Available data:
══════════

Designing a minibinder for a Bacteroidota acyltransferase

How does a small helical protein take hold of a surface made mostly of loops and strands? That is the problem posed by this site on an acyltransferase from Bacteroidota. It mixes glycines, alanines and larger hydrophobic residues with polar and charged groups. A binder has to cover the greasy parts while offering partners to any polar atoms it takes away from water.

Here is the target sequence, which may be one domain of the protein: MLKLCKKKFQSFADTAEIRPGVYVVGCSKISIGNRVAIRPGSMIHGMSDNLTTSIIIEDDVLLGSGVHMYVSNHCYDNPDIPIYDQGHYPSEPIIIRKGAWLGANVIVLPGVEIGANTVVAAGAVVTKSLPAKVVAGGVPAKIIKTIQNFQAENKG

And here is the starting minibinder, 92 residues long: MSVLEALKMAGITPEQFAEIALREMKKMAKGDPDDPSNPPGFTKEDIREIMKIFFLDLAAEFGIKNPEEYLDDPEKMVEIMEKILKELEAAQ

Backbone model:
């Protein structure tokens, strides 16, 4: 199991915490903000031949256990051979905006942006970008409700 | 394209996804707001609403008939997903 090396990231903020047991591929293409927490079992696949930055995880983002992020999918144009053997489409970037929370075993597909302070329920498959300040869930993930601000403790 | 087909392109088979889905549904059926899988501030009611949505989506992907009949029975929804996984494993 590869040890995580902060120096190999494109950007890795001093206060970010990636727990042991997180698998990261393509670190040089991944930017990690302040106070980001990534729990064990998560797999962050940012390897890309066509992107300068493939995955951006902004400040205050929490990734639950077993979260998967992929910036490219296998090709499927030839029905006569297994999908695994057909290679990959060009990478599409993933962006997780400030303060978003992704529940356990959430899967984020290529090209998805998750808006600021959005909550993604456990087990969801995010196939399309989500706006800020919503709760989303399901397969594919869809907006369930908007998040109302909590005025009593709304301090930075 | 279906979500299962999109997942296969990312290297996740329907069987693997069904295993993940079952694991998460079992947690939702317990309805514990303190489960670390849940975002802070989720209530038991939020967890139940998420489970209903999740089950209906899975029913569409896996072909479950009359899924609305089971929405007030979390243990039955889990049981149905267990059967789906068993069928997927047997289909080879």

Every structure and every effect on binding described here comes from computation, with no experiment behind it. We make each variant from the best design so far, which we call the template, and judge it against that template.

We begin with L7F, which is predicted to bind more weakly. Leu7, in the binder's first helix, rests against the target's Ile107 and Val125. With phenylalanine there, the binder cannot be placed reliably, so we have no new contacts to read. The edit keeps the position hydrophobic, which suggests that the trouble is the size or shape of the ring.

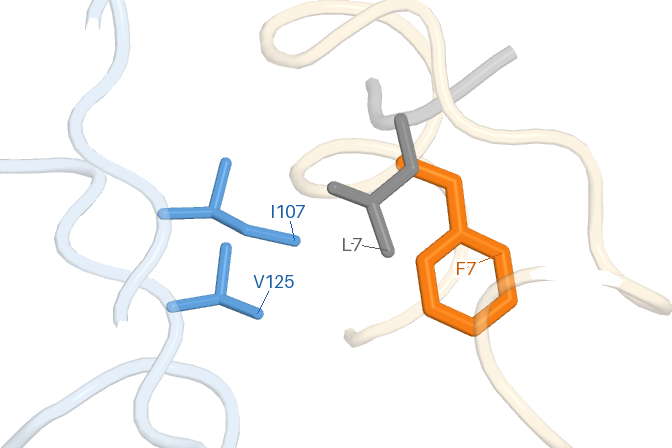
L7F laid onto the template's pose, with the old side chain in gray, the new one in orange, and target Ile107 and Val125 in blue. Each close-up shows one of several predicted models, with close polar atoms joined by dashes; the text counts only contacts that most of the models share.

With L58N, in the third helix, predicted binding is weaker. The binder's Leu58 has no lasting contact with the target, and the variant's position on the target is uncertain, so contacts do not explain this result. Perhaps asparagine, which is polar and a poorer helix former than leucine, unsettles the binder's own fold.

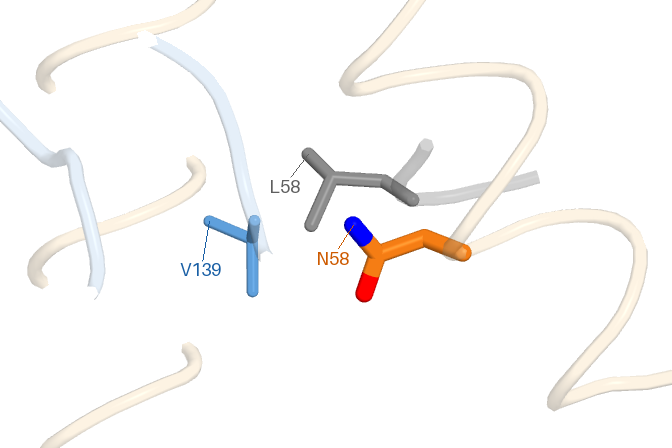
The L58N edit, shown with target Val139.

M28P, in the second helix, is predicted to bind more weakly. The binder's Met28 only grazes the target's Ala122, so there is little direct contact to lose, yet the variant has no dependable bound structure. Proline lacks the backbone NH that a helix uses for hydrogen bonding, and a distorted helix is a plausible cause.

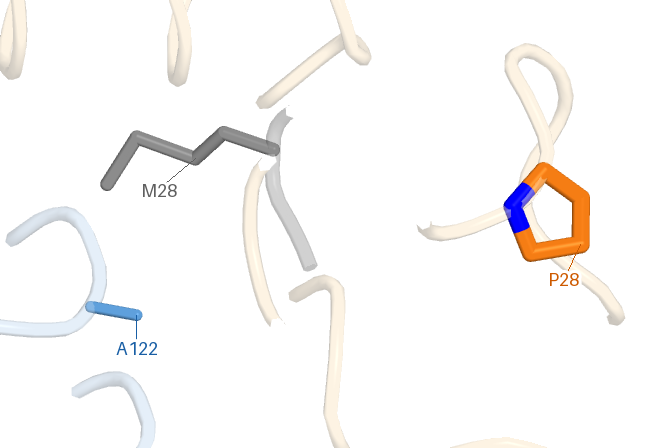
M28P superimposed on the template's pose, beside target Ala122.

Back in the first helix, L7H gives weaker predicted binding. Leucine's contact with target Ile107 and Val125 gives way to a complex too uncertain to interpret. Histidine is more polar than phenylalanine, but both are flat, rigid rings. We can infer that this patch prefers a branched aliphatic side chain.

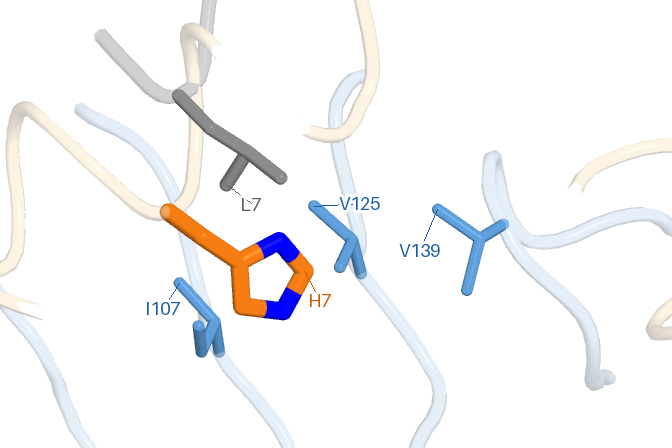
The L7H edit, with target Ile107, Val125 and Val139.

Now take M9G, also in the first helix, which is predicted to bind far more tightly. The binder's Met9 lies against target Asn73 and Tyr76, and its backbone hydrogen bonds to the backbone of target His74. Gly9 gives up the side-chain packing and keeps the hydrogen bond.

══════════

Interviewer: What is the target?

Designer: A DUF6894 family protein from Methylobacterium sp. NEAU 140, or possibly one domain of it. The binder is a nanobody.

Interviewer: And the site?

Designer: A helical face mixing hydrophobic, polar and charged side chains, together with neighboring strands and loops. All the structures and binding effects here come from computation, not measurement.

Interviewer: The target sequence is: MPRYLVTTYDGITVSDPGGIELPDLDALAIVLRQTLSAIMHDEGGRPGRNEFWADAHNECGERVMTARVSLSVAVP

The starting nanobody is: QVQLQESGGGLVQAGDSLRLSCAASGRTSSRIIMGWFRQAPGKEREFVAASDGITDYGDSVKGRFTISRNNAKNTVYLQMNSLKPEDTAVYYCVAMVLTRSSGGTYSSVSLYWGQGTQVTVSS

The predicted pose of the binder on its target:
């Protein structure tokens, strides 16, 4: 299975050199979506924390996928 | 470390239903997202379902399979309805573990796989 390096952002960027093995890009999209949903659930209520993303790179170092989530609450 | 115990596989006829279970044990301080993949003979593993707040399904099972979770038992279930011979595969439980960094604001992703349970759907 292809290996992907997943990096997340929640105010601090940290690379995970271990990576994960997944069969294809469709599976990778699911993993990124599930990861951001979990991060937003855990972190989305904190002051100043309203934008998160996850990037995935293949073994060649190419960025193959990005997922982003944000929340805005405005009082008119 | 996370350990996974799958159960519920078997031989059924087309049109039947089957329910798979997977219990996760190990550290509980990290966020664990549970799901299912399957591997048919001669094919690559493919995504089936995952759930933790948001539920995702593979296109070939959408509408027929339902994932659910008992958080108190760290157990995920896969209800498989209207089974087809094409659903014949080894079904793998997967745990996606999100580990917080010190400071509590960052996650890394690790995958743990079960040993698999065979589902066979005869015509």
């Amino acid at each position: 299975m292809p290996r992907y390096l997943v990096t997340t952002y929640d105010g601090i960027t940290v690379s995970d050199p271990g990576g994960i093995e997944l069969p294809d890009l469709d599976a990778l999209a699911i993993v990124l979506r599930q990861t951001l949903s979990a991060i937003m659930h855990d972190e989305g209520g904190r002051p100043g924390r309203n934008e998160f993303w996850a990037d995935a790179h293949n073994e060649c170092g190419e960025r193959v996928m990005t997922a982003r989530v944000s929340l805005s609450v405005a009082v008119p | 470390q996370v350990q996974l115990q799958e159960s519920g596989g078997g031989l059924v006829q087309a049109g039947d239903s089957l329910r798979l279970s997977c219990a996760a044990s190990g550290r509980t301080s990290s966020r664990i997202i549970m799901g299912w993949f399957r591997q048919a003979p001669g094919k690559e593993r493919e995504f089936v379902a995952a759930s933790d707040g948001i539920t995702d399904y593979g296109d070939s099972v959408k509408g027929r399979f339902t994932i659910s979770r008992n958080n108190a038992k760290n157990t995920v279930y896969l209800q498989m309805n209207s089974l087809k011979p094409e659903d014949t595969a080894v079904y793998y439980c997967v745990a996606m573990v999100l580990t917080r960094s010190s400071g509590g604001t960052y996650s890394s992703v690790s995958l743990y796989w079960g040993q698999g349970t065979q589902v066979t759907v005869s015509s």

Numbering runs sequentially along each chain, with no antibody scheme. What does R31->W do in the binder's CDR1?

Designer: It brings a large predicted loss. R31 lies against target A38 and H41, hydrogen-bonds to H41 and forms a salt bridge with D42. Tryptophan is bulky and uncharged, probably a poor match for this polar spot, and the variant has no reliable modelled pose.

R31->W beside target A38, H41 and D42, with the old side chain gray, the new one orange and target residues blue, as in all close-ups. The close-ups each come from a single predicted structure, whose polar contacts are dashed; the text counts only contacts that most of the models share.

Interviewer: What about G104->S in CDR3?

══════════

Exercise: When the line with "Designer: It brings" is reached in the data above, start copying there, and copy each line exactly until the line with "Interviewer: What about G104->S in CDR3?" has been copied; copy nothing else.

Result of this task:
Designer: It brings a large predicted loss. R31 lies against target A38 and H41, hydrogen-bonds to H41 and forms a salt bridge with D42. Tryptophan is bulky and uncharged, probably a poor match for this polar spot, and the variant has no reliable modelled pose.

R31->W beside target A38, H41 and D42, with the old side chain gray, the new one orange and target residues blue, as in all close-ups. The close-ups each come from a single predicted structure, whose polar contacts are dashed; the text counts only contacts that most of the models share.

Interviewer: What about G104->S in CDR3?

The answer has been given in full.